Published September 28, 2016

A public pension program in Idaho managing employee retirement benefits for nearly 800 local and state government entities and 135,000 enrollees added two local government employee group districts to its ranks in late August, but the expanded ranks and pension contributions may not be enough to keep the taxpayer-funded retirement program afloat.

In late August, the Public Employee Retirement System of Idaho (PERSI) added government employees from Kimama Highway District, a government entity tasked with public highway maintenance in Paul, Idaho, and the Alturas International Academy, a public charter school located in Idaho Falls, to the public pension program.

The new members were added shortly after PERSI announced government pension investment returns for fiscal year 2016 fell far short of the required funding targets. In the previous fiscal year, the government pension program’s investments increased by 1.53 percent. PERSI’s earnings forecast anticipated a 7 percent return on investments.
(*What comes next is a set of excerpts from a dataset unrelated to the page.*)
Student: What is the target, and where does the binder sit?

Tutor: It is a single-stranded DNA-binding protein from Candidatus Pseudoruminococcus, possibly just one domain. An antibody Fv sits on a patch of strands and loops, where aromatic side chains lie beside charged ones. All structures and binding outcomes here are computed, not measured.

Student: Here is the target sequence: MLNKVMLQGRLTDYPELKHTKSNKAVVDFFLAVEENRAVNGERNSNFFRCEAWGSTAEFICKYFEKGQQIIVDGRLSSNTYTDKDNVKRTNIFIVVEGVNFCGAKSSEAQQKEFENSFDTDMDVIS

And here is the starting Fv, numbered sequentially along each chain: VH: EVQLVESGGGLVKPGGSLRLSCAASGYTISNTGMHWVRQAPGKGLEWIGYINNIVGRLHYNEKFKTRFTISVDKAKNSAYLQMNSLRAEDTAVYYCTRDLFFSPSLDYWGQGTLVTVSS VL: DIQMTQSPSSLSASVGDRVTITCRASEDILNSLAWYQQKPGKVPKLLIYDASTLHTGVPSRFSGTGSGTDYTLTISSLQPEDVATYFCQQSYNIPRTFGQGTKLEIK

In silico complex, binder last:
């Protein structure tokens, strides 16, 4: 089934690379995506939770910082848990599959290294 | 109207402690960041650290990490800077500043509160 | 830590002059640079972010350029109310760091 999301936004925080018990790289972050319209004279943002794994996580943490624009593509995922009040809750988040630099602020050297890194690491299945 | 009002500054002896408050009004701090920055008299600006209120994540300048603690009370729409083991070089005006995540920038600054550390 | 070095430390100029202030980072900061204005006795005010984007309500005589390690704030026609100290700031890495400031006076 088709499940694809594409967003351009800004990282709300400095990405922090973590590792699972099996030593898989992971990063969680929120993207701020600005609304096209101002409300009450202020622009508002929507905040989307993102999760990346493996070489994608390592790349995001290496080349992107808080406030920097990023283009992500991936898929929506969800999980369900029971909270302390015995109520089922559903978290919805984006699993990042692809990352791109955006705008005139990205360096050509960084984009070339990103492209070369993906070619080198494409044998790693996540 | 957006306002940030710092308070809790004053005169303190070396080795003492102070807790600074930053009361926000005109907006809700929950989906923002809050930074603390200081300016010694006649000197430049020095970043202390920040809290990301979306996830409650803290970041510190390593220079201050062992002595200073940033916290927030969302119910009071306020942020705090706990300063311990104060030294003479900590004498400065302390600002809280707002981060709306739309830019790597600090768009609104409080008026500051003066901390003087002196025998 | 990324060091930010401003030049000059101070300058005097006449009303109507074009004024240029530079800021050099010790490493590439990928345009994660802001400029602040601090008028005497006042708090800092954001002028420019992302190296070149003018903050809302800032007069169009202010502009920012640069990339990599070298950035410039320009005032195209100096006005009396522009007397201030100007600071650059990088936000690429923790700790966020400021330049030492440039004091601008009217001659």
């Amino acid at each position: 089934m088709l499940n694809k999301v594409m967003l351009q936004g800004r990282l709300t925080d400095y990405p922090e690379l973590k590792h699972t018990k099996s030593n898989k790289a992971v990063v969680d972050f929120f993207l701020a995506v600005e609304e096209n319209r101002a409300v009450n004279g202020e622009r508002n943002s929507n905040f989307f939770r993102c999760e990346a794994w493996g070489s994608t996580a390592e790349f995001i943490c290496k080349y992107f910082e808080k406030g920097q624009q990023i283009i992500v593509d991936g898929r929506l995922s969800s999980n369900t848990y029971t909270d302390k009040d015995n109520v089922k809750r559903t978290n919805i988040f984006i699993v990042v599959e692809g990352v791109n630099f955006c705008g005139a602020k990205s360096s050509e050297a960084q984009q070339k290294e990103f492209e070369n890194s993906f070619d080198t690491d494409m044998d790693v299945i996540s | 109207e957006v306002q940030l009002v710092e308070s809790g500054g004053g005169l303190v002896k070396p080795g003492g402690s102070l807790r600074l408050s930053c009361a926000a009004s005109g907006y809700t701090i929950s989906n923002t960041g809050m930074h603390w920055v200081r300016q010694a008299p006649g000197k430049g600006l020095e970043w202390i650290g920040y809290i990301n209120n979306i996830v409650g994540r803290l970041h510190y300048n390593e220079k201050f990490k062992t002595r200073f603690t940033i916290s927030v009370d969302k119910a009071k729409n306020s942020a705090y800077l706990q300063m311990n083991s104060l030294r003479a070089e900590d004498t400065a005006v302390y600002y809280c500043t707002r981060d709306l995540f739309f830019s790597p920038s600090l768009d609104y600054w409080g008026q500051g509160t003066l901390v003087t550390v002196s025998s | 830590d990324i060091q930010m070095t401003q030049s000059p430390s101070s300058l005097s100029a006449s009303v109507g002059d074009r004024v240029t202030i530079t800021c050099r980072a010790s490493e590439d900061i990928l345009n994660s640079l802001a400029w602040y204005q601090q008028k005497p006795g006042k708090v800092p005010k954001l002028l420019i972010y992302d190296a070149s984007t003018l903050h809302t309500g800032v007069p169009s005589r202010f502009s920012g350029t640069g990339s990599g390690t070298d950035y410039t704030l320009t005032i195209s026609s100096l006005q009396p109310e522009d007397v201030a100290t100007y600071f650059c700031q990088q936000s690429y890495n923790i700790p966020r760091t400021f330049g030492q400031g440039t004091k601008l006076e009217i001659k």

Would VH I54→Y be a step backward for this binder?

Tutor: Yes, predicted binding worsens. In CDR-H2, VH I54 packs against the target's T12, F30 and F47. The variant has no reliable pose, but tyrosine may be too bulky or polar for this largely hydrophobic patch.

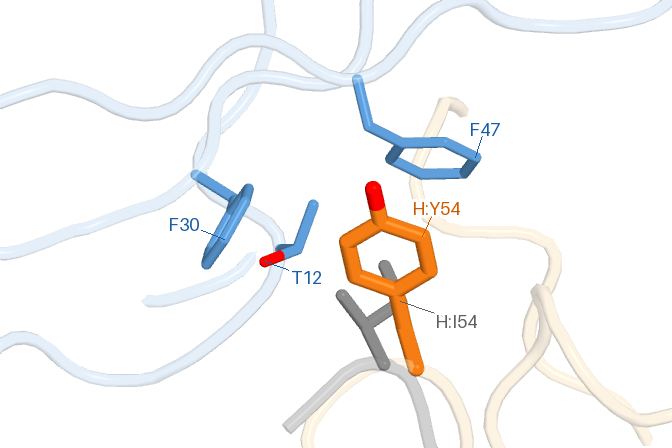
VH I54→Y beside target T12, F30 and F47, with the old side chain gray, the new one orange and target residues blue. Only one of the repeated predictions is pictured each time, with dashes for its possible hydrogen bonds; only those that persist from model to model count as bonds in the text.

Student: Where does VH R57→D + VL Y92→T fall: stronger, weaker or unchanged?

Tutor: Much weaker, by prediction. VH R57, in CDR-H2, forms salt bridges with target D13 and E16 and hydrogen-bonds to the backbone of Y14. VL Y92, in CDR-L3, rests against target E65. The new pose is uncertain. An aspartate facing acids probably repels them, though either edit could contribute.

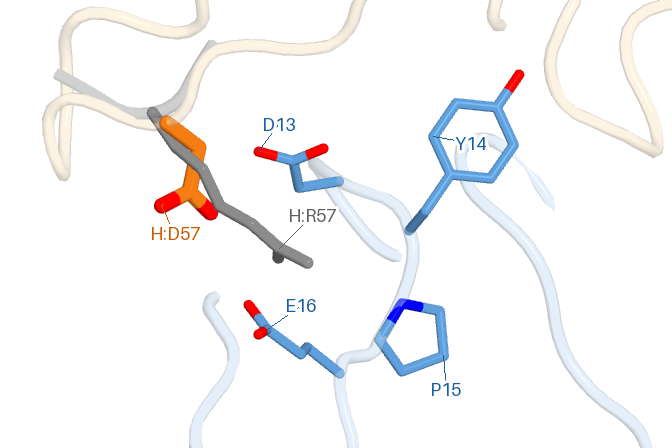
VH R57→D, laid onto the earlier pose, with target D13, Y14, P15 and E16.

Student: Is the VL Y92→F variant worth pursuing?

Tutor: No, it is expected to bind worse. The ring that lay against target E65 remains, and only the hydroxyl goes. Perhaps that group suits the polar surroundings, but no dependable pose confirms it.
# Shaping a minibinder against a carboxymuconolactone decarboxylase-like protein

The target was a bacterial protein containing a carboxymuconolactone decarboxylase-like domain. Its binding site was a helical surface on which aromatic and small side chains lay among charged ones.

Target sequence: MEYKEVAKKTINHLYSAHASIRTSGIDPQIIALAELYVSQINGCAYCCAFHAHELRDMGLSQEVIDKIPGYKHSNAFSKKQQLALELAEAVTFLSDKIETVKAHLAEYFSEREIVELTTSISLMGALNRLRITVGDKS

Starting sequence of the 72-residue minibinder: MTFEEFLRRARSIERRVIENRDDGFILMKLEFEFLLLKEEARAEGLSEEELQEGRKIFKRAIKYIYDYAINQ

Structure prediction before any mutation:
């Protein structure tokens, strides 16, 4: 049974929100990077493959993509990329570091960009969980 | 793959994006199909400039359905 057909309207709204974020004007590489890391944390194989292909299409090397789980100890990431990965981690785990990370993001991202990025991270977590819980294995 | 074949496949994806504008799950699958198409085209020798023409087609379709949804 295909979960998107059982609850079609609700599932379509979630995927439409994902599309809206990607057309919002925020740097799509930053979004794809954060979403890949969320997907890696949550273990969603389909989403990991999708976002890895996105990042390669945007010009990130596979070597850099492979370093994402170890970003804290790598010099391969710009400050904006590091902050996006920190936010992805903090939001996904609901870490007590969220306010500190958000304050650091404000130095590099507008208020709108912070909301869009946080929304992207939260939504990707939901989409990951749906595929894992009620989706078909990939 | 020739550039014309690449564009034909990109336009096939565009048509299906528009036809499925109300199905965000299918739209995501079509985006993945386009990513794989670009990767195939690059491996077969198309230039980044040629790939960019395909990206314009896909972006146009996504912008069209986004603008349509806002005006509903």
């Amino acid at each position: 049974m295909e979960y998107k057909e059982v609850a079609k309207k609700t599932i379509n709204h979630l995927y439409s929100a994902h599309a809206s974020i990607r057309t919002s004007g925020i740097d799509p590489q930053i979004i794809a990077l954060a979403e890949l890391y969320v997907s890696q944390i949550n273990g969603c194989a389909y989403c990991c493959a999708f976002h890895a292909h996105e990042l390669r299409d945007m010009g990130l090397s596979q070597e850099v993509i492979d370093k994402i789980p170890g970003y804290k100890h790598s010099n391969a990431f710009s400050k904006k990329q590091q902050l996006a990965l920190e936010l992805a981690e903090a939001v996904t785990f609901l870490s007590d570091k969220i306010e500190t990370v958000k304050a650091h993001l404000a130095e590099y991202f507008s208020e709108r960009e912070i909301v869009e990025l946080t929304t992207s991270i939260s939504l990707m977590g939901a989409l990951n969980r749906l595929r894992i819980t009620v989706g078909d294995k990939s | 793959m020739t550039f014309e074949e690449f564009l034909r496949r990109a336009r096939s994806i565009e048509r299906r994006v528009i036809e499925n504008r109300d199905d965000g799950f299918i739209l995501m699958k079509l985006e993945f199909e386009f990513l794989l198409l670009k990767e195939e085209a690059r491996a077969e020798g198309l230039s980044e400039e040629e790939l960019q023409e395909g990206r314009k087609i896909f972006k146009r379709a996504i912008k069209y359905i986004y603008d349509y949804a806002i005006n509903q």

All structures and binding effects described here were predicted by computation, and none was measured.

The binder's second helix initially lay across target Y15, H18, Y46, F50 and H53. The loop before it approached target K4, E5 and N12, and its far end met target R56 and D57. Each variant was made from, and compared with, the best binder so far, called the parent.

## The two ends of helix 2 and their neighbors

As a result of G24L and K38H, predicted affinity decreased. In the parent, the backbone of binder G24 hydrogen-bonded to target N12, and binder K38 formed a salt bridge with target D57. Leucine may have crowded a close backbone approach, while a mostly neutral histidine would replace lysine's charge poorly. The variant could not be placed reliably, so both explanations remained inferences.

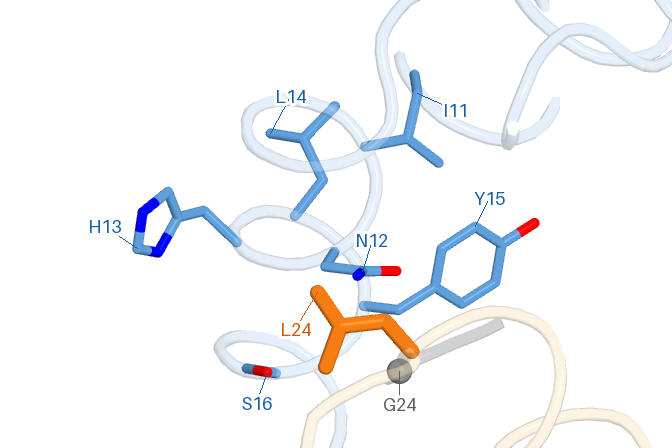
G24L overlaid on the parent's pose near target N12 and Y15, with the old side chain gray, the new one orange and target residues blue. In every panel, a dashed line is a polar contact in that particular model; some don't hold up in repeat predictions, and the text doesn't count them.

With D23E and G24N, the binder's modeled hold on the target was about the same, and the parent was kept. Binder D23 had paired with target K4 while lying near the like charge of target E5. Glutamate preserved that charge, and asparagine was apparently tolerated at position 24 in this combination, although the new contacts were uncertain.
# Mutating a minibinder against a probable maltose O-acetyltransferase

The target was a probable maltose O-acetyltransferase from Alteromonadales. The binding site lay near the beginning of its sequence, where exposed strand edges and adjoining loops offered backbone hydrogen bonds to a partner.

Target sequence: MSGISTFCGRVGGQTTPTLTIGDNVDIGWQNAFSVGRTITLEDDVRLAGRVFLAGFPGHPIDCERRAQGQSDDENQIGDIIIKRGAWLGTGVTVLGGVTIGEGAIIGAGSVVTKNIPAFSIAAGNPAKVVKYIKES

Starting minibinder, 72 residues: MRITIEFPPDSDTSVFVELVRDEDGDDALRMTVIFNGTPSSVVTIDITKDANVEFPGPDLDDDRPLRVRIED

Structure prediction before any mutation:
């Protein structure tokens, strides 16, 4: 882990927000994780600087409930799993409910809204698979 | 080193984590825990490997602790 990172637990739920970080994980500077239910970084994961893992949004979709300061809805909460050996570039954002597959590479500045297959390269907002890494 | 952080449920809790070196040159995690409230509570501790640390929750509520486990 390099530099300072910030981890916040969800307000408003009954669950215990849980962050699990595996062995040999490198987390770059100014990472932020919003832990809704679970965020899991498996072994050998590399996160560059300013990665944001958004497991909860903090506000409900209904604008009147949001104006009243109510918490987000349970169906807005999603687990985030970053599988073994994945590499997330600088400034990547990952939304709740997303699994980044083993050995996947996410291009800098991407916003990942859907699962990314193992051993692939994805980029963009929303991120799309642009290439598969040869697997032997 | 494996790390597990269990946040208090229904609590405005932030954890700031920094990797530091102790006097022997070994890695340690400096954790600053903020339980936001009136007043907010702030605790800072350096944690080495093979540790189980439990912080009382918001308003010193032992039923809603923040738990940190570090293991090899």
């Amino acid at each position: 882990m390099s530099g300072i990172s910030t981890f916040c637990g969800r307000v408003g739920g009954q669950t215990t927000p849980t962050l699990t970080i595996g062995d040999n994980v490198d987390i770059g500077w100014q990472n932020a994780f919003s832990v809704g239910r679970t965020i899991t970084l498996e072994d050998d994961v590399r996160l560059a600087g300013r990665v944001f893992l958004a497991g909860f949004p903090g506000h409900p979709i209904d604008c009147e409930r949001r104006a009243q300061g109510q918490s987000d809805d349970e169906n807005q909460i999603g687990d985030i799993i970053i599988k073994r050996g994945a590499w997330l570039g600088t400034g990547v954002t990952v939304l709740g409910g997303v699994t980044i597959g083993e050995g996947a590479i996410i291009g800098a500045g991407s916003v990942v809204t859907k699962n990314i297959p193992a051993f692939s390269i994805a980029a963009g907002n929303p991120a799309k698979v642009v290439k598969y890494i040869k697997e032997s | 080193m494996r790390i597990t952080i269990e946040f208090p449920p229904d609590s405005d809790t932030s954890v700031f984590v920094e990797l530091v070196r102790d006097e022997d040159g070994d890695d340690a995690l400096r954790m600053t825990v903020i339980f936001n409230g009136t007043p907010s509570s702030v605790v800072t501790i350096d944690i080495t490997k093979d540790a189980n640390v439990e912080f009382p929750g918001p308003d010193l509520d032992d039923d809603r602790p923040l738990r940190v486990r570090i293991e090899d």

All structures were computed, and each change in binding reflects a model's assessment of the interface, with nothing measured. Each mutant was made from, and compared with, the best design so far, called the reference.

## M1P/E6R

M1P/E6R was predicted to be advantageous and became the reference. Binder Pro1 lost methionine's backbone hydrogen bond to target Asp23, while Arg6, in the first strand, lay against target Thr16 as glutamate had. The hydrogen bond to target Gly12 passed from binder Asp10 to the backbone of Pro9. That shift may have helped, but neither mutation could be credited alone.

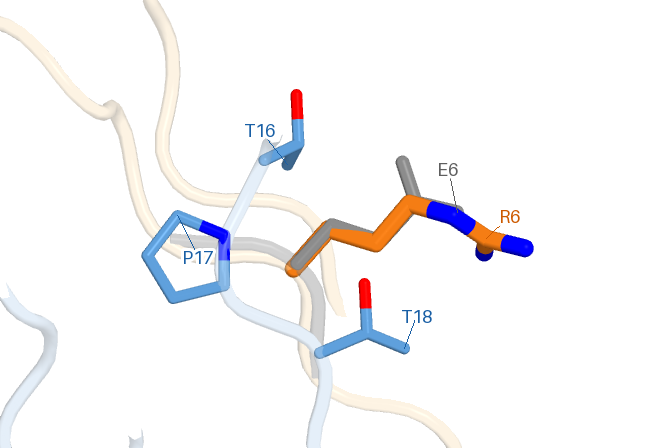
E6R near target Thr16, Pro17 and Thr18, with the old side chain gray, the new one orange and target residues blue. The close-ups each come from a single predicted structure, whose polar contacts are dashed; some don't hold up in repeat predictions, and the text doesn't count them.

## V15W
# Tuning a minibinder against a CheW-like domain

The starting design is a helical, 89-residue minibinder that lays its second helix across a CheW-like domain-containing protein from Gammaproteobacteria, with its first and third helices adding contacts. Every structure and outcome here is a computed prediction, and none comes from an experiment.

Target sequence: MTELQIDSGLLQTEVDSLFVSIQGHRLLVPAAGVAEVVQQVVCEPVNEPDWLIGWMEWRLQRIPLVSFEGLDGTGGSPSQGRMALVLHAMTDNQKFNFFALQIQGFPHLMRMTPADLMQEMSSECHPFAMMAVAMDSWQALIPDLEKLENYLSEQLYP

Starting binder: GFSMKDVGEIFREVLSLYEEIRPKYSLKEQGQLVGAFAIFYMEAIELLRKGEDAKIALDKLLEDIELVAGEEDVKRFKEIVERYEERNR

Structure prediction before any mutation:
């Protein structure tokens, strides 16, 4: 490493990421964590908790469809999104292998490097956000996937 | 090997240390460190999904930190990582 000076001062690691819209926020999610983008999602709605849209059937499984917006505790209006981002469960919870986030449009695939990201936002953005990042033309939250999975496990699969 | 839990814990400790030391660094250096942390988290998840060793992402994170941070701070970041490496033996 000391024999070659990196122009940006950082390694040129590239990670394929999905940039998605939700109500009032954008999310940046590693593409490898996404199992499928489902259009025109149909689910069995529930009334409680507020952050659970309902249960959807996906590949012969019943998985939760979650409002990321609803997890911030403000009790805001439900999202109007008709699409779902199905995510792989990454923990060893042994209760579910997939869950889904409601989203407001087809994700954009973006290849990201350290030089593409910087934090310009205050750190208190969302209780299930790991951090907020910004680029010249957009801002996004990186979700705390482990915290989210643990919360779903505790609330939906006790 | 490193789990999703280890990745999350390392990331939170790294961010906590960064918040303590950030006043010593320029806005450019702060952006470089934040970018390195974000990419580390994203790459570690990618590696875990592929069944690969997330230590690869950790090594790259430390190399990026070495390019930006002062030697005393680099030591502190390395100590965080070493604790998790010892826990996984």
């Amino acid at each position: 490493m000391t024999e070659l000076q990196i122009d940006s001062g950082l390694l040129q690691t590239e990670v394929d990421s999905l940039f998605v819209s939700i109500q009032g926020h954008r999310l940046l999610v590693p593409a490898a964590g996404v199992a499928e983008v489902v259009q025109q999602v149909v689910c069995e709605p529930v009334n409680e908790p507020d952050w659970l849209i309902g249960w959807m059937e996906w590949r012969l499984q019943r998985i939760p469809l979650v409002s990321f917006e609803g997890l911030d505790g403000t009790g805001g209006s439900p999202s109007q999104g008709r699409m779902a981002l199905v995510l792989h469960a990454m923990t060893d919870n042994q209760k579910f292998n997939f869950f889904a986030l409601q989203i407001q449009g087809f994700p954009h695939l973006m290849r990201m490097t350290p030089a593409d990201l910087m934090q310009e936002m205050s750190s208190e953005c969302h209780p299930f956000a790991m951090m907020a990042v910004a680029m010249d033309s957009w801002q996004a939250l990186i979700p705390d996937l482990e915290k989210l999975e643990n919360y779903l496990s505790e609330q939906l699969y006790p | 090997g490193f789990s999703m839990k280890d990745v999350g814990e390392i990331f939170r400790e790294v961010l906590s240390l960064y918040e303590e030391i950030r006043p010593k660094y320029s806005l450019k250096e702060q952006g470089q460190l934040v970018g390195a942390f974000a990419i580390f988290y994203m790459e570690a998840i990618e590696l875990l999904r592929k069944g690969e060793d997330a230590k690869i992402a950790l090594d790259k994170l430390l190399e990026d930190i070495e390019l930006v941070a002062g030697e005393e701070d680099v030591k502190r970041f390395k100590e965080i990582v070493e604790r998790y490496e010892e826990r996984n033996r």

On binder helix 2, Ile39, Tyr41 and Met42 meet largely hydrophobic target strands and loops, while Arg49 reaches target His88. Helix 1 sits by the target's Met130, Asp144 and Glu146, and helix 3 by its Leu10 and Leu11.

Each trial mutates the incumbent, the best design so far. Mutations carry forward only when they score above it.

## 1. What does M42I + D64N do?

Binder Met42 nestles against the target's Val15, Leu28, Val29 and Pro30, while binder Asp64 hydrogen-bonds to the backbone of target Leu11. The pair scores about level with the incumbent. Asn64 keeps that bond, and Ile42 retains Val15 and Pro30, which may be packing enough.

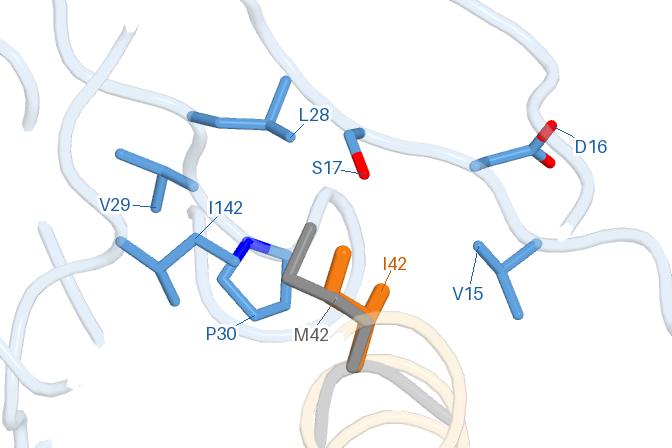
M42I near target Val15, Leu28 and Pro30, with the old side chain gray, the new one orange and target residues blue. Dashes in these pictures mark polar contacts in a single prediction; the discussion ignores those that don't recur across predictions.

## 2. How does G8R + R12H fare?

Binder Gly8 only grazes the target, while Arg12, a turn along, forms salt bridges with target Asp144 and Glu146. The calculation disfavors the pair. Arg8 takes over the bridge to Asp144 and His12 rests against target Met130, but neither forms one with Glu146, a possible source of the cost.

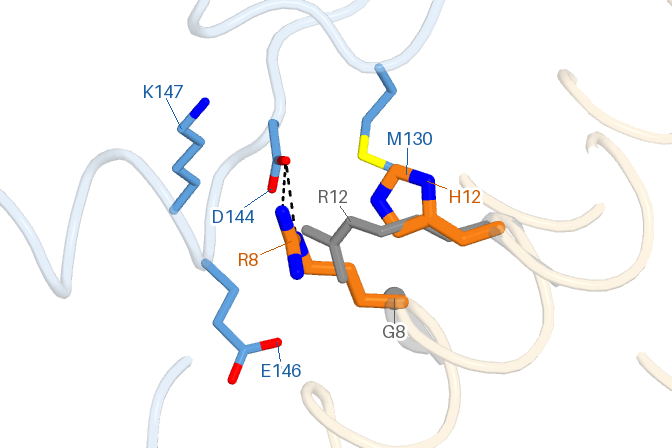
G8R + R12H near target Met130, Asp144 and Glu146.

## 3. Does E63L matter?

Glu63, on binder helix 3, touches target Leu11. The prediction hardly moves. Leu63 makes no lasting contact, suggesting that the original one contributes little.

Idaho public pension liabilities exceed revenue by more than $2.3 billion.

 

Calls for Realistic Projections

Dustin Hurst, communications director for the Idaho Freedom Foundation, says the state’s lawmakers should have seen PERSI’s funding problems coming.

“The funding issue comes down to both projections and performance,” Hurst said. “The PERSI board has a duty to use realistic numbers, and they often struggle with that. The fund’s performance is uneven, like any investment might be. Lower projections on returns would allow government to properly plan for market turbulence.”

If PERSI’s books aren’t balanced, government employees and taxpayers will be the ones paying for it, Hurst says.

“If PERSI continues its struggles, oversight board members will likely return to taxpayers for more cash,” Hurst said. “They will likely raise contribution limits for government employers, which means greater costs for cities, counties, schools, and the state. Local governments will face a tough choice: raise taxes to cover costs or cut services.”

 

Overpromising, Underfunding

Sheila Weinberg, founder and chief executive officer of Truth in Accounting, a nonprofit government watchdog organization, says Idaho’s state employee retirement spending problems may be worse than originally thought.

 

“Another area of concern should be the … underfunded retirees’ health care benefits,” Weinberg said. “In 2015, the state had promised $149 million of these benefits, but only $30 million were set aside to fund them. The state will have to come up with the money to pay promised pension and retirees’ health care benefits. No matter what happens in the marketplace, the taxpayers have been given the ultimate responsibility of paying for these benefits.”